Tufts University School of Medicine, Department of Anesthesiology and Pain Medicine, Steward St. Elizabeth's Medical Center, Boston, MA 02135, USA.
J Control Release. 2013 Oct 28;171(2):201-7. doi: 10.1016/j.jconrel.2013.06.038. Epub 2013 Jul 18.
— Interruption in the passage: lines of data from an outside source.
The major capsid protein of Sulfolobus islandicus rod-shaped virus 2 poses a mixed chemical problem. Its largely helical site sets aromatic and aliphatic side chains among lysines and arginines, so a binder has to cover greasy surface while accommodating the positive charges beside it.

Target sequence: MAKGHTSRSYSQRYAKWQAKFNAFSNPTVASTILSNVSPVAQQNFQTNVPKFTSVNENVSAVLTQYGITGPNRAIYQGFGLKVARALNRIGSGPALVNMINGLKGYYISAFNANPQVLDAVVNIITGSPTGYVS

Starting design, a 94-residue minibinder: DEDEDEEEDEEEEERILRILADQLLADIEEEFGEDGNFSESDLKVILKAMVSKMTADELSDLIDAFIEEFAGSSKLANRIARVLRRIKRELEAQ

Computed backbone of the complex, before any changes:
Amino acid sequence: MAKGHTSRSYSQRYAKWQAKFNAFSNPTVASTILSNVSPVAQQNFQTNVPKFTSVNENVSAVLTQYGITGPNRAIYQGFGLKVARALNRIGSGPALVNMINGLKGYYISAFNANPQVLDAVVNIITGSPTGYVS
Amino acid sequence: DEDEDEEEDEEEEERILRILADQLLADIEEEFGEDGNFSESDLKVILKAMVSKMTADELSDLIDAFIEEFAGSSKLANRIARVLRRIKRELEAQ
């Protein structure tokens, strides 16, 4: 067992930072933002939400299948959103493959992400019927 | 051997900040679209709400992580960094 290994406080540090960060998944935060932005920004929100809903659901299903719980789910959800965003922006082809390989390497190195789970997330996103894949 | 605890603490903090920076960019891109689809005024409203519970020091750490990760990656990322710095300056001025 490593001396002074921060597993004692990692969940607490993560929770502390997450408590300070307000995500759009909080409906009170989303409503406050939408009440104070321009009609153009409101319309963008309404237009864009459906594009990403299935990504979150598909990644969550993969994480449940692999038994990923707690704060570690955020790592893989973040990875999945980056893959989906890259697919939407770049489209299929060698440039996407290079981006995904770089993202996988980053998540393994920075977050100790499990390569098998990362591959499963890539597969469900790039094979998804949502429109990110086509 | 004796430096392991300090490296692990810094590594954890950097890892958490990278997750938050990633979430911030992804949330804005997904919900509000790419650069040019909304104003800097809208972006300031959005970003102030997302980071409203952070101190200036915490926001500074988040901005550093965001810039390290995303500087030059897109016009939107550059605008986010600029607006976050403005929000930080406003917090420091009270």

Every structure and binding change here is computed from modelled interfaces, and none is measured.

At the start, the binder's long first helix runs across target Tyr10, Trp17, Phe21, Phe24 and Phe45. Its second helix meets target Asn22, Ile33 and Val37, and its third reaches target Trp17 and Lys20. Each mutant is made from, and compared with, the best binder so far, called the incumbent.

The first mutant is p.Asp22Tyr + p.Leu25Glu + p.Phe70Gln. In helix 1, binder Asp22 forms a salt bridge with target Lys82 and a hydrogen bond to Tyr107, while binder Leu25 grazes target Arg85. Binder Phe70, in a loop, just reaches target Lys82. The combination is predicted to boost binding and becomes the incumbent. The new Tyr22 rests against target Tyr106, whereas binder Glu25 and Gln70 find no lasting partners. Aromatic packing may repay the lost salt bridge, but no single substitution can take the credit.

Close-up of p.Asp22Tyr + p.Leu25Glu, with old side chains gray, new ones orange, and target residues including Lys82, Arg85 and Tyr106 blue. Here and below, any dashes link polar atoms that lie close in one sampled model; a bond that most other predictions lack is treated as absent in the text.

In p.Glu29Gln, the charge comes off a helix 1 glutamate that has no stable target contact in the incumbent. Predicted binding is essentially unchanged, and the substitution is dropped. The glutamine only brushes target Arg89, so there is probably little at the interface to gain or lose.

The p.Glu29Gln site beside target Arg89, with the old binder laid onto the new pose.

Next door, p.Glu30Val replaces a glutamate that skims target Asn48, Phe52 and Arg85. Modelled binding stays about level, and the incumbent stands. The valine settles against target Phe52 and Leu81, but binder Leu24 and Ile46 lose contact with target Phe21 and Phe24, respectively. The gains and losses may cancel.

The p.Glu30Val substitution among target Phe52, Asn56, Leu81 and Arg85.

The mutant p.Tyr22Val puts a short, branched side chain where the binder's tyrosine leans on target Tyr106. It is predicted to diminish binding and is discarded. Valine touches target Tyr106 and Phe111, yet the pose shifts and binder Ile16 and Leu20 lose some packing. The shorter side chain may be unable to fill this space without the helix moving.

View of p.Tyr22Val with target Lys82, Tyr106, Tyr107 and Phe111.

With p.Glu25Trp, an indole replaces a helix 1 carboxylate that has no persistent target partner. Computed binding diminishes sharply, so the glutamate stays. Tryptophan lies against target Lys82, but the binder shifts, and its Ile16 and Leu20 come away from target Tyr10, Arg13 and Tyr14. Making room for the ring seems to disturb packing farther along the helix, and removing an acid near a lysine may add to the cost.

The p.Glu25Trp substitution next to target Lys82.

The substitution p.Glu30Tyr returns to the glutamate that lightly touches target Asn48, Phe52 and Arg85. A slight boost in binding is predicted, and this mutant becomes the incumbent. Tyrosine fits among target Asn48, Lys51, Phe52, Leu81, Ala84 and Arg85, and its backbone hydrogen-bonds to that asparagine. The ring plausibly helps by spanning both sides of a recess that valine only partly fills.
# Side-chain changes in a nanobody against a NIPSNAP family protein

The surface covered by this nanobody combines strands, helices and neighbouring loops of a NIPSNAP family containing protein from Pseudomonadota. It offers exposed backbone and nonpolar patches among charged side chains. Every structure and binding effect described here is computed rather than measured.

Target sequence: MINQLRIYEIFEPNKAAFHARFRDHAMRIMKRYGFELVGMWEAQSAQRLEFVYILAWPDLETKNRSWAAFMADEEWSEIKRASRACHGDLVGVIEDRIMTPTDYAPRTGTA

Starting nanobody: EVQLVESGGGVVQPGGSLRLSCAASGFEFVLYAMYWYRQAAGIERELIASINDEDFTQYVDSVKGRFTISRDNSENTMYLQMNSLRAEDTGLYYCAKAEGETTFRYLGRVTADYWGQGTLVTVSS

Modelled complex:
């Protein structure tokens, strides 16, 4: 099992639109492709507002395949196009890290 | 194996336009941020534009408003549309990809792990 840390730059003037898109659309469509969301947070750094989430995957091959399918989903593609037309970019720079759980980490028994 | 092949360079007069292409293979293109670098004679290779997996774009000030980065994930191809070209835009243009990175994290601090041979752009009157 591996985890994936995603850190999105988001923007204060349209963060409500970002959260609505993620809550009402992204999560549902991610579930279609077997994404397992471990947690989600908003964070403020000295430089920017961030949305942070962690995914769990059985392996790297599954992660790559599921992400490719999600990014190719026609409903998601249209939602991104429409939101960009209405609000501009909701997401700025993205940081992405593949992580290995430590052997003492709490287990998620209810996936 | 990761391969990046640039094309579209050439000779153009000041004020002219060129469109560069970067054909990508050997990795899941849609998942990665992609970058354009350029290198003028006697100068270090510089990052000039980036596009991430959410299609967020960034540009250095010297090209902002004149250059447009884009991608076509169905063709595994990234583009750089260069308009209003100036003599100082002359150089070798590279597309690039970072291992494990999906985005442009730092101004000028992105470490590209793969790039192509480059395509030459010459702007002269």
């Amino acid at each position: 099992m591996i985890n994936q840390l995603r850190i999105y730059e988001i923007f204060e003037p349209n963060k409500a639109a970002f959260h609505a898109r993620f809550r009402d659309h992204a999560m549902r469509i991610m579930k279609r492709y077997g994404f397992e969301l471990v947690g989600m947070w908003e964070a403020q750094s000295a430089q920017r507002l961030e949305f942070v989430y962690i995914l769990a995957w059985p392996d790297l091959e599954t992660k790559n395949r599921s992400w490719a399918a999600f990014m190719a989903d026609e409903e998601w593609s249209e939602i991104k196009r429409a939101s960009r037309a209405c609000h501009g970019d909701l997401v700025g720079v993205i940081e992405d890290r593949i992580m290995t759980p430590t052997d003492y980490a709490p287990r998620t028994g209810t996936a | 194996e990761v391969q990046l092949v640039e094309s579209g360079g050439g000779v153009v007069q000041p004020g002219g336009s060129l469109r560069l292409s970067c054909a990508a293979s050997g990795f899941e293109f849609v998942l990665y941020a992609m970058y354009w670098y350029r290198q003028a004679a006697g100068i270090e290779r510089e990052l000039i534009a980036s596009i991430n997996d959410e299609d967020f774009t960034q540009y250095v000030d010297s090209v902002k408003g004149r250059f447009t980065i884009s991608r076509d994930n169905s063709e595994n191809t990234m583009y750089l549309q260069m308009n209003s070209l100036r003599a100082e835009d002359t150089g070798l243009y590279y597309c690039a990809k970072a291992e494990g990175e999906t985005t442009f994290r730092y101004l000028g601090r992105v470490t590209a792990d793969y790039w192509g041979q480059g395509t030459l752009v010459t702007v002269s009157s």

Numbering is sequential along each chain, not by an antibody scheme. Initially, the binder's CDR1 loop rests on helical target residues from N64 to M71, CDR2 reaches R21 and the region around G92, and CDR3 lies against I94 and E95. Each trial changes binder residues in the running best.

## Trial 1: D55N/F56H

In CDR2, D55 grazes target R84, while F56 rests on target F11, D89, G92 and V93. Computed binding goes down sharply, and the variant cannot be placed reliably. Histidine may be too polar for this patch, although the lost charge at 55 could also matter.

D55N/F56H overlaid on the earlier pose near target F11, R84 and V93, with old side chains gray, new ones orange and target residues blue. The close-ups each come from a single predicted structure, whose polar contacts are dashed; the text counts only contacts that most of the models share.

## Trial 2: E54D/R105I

Local drug delivery preferentially loads target tissues with a concentration gradient from the surface or point of release that tapers down to more distant sites. Drug that diffuses down this gradient must be in unbound form, but such drug can only elicit a biologic effect through receptor interactions. Drug excess loads tissues, increasing gradients and driving penetration, but with limited added biological response. We examined the hypothesis that local application reduces dramatically systemic circulating drug levels but leads to significantly higher tissue drug concentration than might be needed with systemic infusion in a rat model of local epicardial inotropic therapy. Epinephrine was infused systemically or released locally to the anterior wall of the heart using a novel polymeric platform that provides steady, sustained release over a range of precise doses. Epinephrine tissue concentration, upregulation of cAMP, and global left ventricular response were measured at equivalent doses and at doses equally effective in raising indices of contractility. The contractile stimulation by epinephrine was linked to drug tissue levels and commensurate cAMP upregulation for IV systemic infusion, but not with local epicardial delivery. Though cAMP was a powerful predictor of contractility with local application, tissue epinephrine levels were high and variable--only a small fraction of the deposited epinephrine was utilized in second messenger signaling and biologic effect. The remainder of deposited drug was likely used in diffusive transport and distribution. Systemic side effects were far more profound with IV infusion which, though it increased contractility, also induced tachycardia and loss of systemic vascular resistance, which were not seen with local application. Local epicardial inotropic delivery illustrates then a paradigm of how target tissues differentially handle and utilize drug compared to systemic infusion.
局部给药通过从释放表面或释放点开始逐渐变细的浓度梯度优先将目标组织加载药物,药物沿着这个梯度扩散必须处于未结合状态,但这种药物只能通过受体相互作用产生生物学效应。药物过量会增加组织的药物浓度梯度并促进渗透,但生物反应增加有限。我们检验了这样一个假设,即局部应用会显著降低系统循环药物水平,但在局部心外膜变力治疗的大鼠模型中,与全身输注相比,会导致组织药物浓度显著升高。使用一种新型聚合物平台,将肾上腺素全身输注或局部释放到心脏前壁,该平台可在一系列精确剂量范围内提供稳定、持续的释放。在等效剂量和同等有效提高收缩性指数的剂量下,测量肾上腺素的组织浓度、cAMP 的上调和整个左心室的反应。肾上腺素的收缩刺激与 IV 全身输注的药物组织水平和相应的 cAMP 上调有关,但与局部心外膜给药无关。尽管 cAMP 是局部应用时收缩性的有力预测因子,但组织内肾上腺素水平很高且变化很大——只有一小部分沉积的肾上腺素被用于第二信使信号和生物学效应。其余的沉积药物可能用于扩散运输和分布。IV 输注的全身副作用要严重得多,尽管它增加了收缩性,但也引起了心动过速和全身血管阻力的丧失,而局部应用则没有。局部心外膜变力治疗因此说明了一个范例,即靶组织如何与全身输注相比,以不同的方式处理和利用药物。